Practically, I need to remember that if/when Mom goes through cancer recovery, I will also need my own caregiver recovery time. I’m saying this so I remember to actually plan it. Knowing me, this could easily drop down on the priority list.

One of our social workers says that the caregiver is the harder role out of the two. She says it’s partially because we are awake for all of it, and we are often helpless to lift the burden from our suffering person. I can’t say I agree yet (it’s comparing them again!), but it helps me understand why I’m feeling the way I do. Why an anxiety attack sometimes feels like it’s just around the corner, or why I have no energy to handle a simple conversation. Instead of saying one is harder than the other, I prefer to see it as two sides of the same coin. The person with cancer and the caregiver are both suffering. In very distinct, different ways. They each need help and support. That help and support will be individualized for each person. Two sides of the same coin.

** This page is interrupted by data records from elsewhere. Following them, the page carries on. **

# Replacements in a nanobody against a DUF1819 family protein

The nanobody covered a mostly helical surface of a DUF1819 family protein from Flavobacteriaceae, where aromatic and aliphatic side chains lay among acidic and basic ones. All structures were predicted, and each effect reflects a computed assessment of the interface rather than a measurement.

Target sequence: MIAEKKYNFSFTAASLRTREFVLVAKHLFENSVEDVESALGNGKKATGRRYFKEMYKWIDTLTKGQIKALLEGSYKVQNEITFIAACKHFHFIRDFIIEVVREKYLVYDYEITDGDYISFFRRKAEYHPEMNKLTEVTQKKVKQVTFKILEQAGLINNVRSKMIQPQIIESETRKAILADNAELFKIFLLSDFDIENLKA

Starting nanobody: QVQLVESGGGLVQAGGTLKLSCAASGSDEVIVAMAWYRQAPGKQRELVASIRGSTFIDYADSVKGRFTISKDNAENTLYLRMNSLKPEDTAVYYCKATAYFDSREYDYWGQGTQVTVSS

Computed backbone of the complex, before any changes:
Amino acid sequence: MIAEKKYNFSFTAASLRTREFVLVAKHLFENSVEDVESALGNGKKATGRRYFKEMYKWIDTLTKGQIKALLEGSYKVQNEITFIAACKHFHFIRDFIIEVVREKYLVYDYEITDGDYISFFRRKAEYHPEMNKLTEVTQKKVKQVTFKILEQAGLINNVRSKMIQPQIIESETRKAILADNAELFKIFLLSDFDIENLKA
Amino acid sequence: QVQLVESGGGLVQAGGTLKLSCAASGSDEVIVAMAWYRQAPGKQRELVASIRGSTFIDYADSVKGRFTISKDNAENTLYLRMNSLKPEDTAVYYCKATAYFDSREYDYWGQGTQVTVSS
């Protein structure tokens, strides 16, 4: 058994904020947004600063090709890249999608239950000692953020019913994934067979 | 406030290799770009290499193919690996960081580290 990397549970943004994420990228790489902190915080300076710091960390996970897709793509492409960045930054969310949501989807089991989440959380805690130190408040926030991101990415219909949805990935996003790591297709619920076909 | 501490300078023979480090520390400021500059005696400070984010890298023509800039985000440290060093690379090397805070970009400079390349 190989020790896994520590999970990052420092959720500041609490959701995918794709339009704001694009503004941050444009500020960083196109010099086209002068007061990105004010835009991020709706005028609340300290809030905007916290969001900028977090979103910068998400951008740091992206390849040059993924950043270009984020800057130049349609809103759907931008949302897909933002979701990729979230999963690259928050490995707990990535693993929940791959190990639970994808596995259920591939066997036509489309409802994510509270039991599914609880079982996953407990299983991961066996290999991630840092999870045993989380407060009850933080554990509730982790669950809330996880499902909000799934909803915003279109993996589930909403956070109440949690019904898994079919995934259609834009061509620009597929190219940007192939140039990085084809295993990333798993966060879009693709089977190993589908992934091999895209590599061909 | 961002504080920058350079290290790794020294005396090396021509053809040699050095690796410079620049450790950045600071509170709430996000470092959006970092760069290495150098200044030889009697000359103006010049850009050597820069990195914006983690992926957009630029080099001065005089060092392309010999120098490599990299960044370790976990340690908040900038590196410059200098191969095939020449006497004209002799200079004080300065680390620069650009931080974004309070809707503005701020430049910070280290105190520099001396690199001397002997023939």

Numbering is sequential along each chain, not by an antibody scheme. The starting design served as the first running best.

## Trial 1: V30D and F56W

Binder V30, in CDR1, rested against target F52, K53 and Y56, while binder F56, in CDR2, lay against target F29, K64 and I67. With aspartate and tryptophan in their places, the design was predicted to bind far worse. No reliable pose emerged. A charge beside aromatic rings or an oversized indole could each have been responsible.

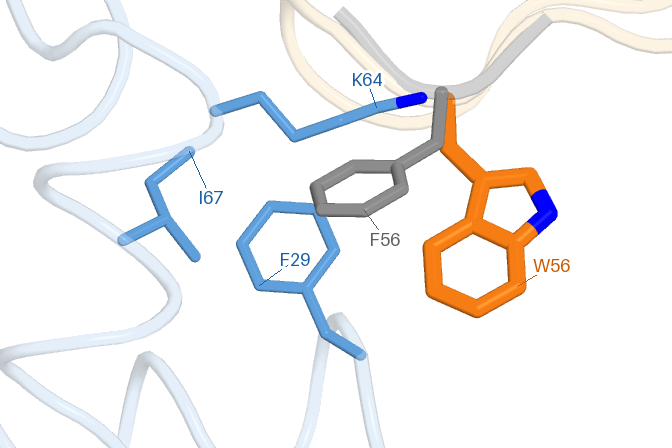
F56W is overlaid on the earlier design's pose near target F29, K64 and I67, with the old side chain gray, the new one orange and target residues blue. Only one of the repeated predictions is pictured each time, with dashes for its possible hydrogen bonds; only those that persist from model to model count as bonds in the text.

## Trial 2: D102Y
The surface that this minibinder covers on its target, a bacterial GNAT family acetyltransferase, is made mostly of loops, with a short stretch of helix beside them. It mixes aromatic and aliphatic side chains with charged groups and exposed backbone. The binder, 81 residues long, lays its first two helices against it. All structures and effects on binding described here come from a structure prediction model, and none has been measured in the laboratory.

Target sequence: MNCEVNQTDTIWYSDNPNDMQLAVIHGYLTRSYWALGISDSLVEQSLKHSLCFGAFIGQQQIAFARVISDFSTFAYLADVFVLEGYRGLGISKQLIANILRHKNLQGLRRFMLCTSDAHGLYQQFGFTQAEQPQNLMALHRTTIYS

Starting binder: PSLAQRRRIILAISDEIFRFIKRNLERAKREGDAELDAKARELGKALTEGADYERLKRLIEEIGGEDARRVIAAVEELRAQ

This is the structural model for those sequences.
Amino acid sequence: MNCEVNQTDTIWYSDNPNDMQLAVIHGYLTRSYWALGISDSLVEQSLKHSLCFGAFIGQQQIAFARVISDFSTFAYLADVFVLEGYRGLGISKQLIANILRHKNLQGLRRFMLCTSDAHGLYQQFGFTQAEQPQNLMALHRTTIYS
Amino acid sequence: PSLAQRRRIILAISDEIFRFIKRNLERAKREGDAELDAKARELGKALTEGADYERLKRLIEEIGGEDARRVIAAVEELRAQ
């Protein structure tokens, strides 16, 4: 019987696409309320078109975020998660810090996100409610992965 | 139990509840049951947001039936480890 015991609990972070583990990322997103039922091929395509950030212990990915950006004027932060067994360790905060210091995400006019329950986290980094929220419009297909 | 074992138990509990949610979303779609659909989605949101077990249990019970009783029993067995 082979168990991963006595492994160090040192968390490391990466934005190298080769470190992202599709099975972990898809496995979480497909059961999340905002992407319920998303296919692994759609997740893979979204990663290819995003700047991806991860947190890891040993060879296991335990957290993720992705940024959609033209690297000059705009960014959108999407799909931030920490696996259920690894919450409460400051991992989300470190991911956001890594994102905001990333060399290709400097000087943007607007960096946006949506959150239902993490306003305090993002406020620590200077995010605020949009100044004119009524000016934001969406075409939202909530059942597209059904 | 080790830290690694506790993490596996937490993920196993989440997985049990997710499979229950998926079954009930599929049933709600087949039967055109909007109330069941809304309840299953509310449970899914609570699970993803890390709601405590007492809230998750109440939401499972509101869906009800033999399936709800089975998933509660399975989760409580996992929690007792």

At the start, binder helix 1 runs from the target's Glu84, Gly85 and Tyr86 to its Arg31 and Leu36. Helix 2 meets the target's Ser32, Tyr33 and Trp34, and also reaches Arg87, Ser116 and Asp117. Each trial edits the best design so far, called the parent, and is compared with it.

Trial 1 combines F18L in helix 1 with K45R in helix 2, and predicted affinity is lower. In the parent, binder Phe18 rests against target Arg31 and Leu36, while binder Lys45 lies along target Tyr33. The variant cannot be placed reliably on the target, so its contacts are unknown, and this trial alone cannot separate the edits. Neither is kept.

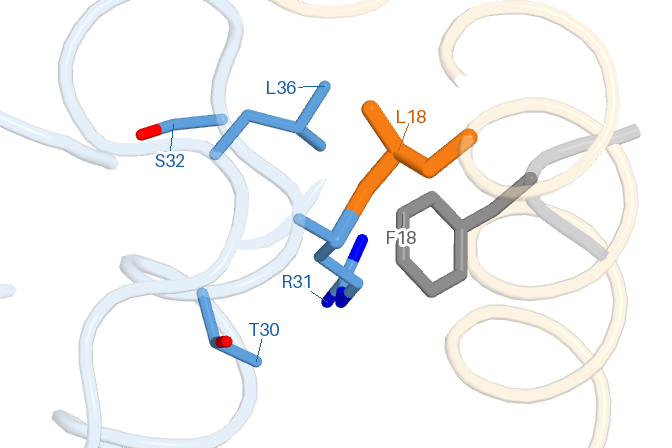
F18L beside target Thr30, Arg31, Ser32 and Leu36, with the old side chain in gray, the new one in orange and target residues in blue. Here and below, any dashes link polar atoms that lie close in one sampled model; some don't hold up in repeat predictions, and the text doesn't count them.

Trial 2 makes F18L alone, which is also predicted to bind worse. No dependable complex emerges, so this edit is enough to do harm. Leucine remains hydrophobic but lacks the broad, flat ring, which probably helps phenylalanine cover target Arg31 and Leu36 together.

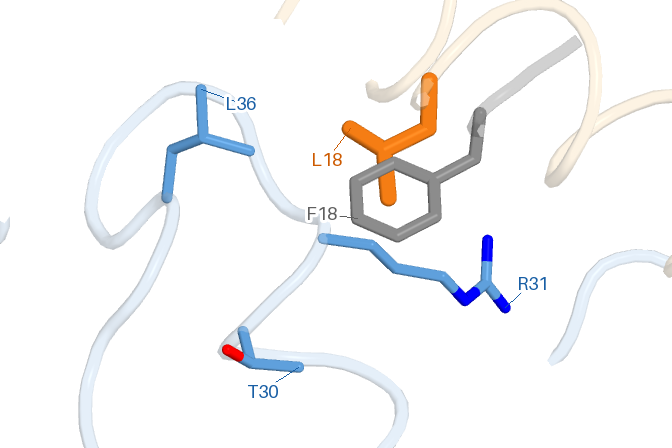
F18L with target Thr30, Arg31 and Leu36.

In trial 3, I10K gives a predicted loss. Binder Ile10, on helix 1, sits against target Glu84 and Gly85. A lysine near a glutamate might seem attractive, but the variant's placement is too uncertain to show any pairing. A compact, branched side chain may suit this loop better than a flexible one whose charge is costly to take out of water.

In one disparate way, Mom and I are complete opposites. If someone gets trained in (and it’s a good amount of training!), they can take my place. I can have a day off. Mom can’t. Not one of us can take her place for a day. I can’t step in and bear her pain for her while she walks away, trach free and regains the ability to eat. It’s one of the things I wish I could do the most. I have discovered, though, there is a greater comfort I have when I mourn that I can’t give her a day away. Someone did step in her place for her. Someone did bear her pain. Someone is holding her up who gets it like none of us ever truly will. And she knows him. And one day, because of his suffering, the voiceless will have a voice again, and the tongue-less will have a tongue. And she will eat again, and feast, and rejoice, and these days will be far, far gone. It’s not a wistful, “wouldn’t that be nice”, comforting platitude that sounds great but has no weight. It’s a sure promise. Book of Revelation promise. I cannot WAIT to feast with my mom one day. I’m already dreaming up the menu, as I prepare her syringe full of nutrition. Just imagine.*

*I have to insert here: me remembering and rehearsing this truth does not mean this is what we need texted to us or thrown at us from afar. We’ve been met with more religious platitudes this week in the midst of one of the more difficult seasons, and they’ve been extremely unhelpful. Like I’ve written about before, well-intended and so unhelpful. It feels like they’re coming from a place where the person couldn’t hold the grief & pain we are in, and to help themselves feel better, quoted truths to us about God. I had no energy to address this in the moments, so I nodded and let them pass. What I wish I had had the energy to say is, “We agree theologically with you about those truths, but they are so disconnected from where we are! Empathy was completely missing, and when that happens, the platitudes cause pain, not comfort. Learn to grieve with us first. That offers so much more comfort than “God is good” statements.” And as always, thank you to our friends, to the ones who grieve with us and encourage us from a place of empathy and understanding. Your words are so needed and so helpful. I continue to pray for each of you.